___ The input ___
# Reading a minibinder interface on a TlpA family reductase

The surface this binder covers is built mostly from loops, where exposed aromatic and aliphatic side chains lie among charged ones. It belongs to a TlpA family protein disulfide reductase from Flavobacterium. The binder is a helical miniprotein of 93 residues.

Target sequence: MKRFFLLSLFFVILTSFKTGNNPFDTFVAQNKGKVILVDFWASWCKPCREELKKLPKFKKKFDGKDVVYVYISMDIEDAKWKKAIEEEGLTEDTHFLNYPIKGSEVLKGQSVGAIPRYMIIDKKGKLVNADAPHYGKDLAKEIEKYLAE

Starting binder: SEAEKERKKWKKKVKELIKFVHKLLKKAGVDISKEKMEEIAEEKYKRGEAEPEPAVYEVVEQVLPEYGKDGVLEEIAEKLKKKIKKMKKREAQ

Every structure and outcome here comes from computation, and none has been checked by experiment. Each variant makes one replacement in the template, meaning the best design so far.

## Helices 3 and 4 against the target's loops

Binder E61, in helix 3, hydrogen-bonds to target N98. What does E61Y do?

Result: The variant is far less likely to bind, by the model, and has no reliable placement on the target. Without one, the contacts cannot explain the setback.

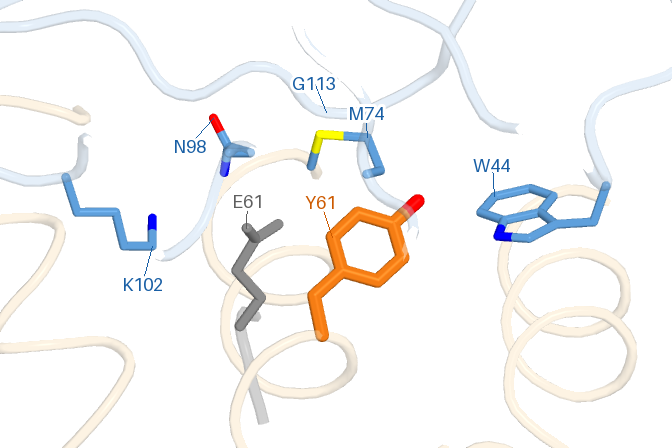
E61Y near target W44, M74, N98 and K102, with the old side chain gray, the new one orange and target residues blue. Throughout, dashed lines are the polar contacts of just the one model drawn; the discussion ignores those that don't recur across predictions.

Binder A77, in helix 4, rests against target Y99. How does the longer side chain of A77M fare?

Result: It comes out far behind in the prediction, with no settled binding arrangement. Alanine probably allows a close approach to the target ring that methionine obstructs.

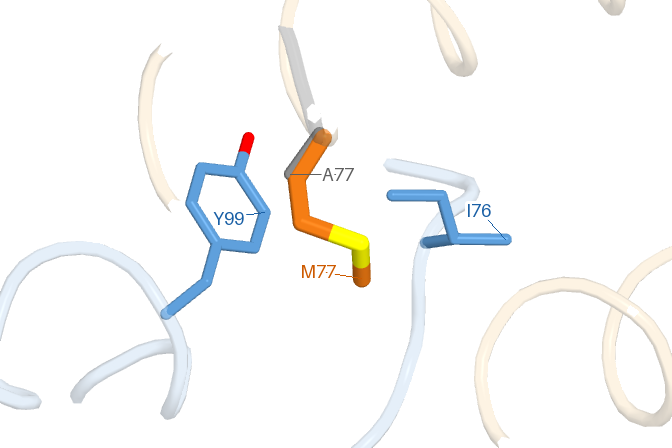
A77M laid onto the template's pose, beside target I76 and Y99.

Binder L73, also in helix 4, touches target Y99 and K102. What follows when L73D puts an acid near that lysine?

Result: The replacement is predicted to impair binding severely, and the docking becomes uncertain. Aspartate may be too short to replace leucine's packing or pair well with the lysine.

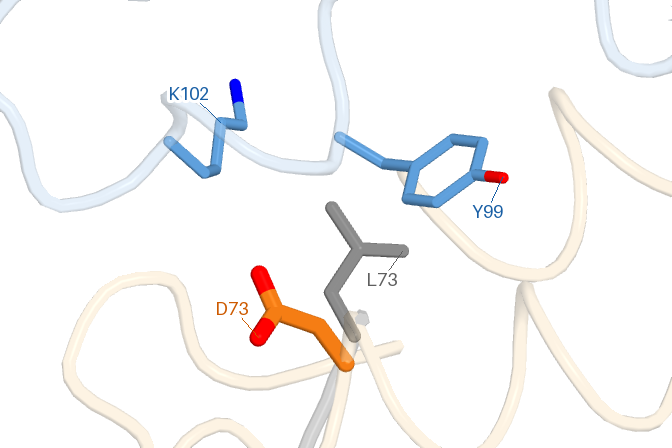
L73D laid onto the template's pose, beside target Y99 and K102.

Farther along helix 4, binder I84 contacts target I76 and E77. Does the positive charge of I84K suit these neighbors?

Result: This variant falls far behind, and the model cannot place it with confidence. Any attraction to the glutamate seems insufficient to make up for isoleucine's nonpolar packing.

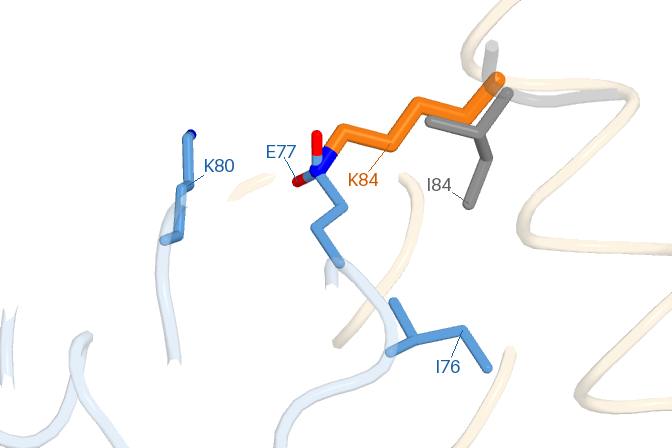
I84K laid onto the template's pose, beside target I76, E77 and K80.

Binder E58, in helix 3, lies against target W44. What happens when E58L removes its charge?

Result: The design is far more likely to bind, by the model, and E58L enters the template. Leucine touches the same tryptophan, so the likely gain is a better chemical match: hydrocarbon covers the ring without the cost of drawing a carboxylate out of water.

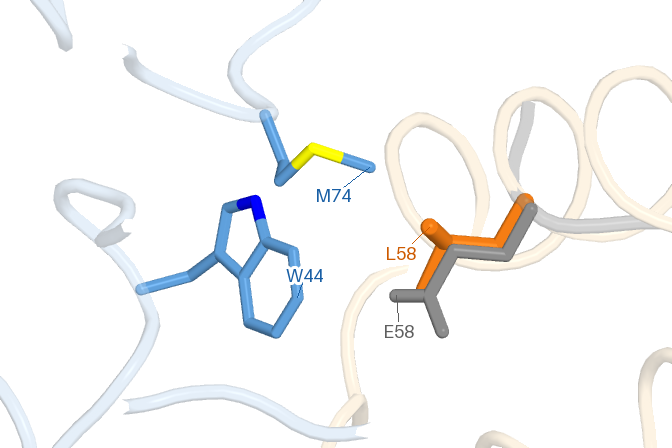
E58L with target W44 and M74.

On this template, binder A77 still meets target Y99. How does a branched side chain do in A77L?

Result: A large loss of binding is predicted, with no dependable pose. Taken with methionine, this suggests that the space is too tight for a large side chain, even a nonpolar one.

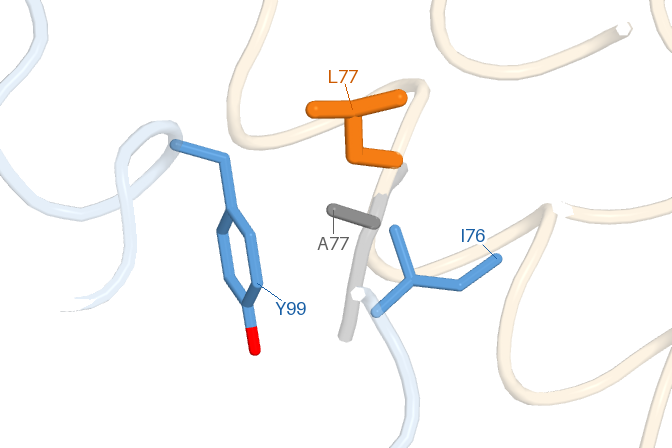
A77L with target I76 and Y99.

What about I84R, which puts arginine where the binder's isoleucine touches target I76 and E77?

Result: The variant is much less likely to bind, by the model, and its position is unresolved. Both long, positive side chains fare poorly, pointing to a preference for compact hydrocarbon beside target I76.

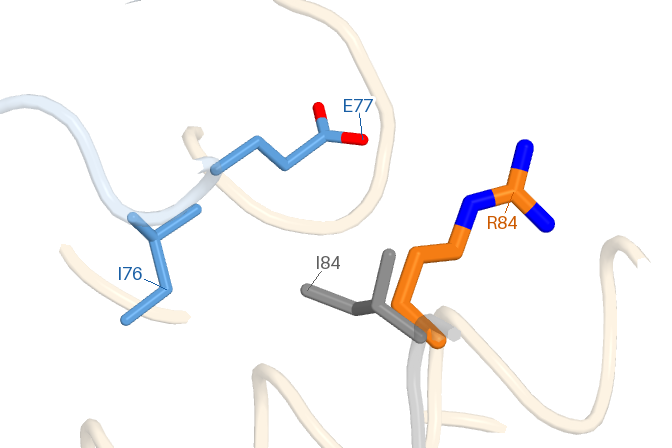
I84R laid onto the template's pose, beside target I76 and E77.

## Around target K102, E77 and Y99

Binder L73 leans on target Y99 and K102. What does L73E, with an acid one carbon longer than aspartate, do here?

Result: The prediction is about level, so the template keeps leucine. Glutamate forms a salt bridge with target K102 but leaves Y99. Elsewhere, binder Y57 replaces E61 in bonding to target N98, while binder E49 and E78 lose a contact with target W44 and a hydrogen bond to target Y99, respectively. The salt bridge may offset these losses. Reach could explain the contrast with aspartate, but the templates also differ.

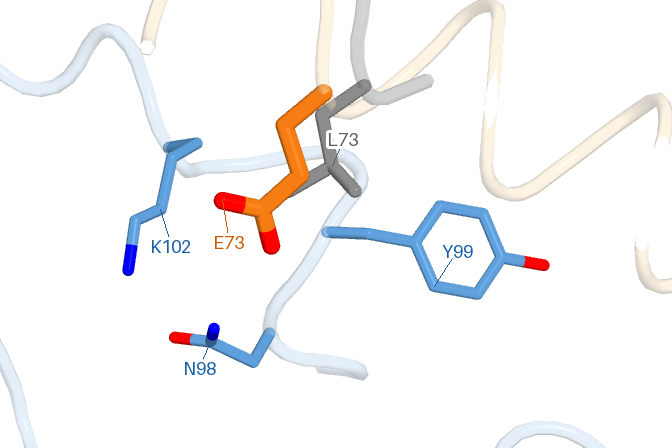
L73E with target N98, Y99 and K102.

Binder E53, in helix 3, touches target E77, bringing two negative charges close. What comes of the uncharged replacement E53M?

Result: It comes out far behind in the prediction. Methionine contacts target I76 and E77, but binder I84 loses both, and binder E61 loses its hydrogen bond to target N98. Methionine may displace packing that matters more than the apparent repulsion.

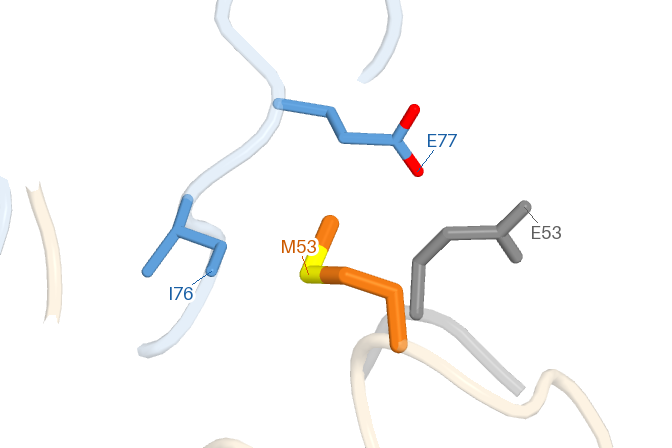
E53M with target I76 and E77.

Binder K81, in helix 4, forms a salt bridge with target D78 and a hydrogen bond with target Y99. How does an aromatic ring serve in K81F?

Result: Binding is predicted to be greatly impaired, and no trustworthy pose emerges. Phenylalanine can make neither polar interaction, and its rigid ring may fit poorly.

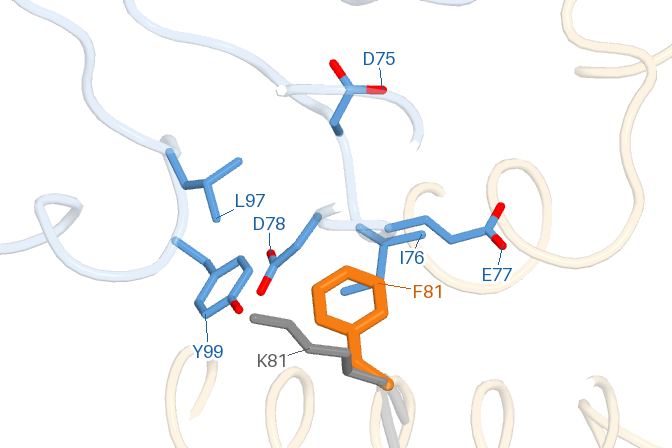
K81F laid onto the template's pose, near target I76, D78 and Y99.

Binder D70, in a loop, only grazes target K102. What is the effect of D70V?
___
▶ **Task goal**:
Leave out every picture, and copy exactly the lines above starting at the one holding "Binder E53, in" and ending at the one holding "Binder K81, in", no more and no less.

▶ **Output for this task**:
Binder E53, in helix 3, touches target E77, bringing two negative charges close. What comes of the uncharged replacement E53M?

Result: It comes out far behind in the prediction. Methionine contacts target I76 and E77, but binder I84 loses both, and binder E61 loses its hydrogen bond to target N98. Methionine may displace packing that matters more than the apparent repulsion.

E53M with target I76 and E77.

Binder K81, in helix 4, forms a salt bridge with target D78 and a hydrogen bond with target Y99. How does an aromatic ring serve in K81F?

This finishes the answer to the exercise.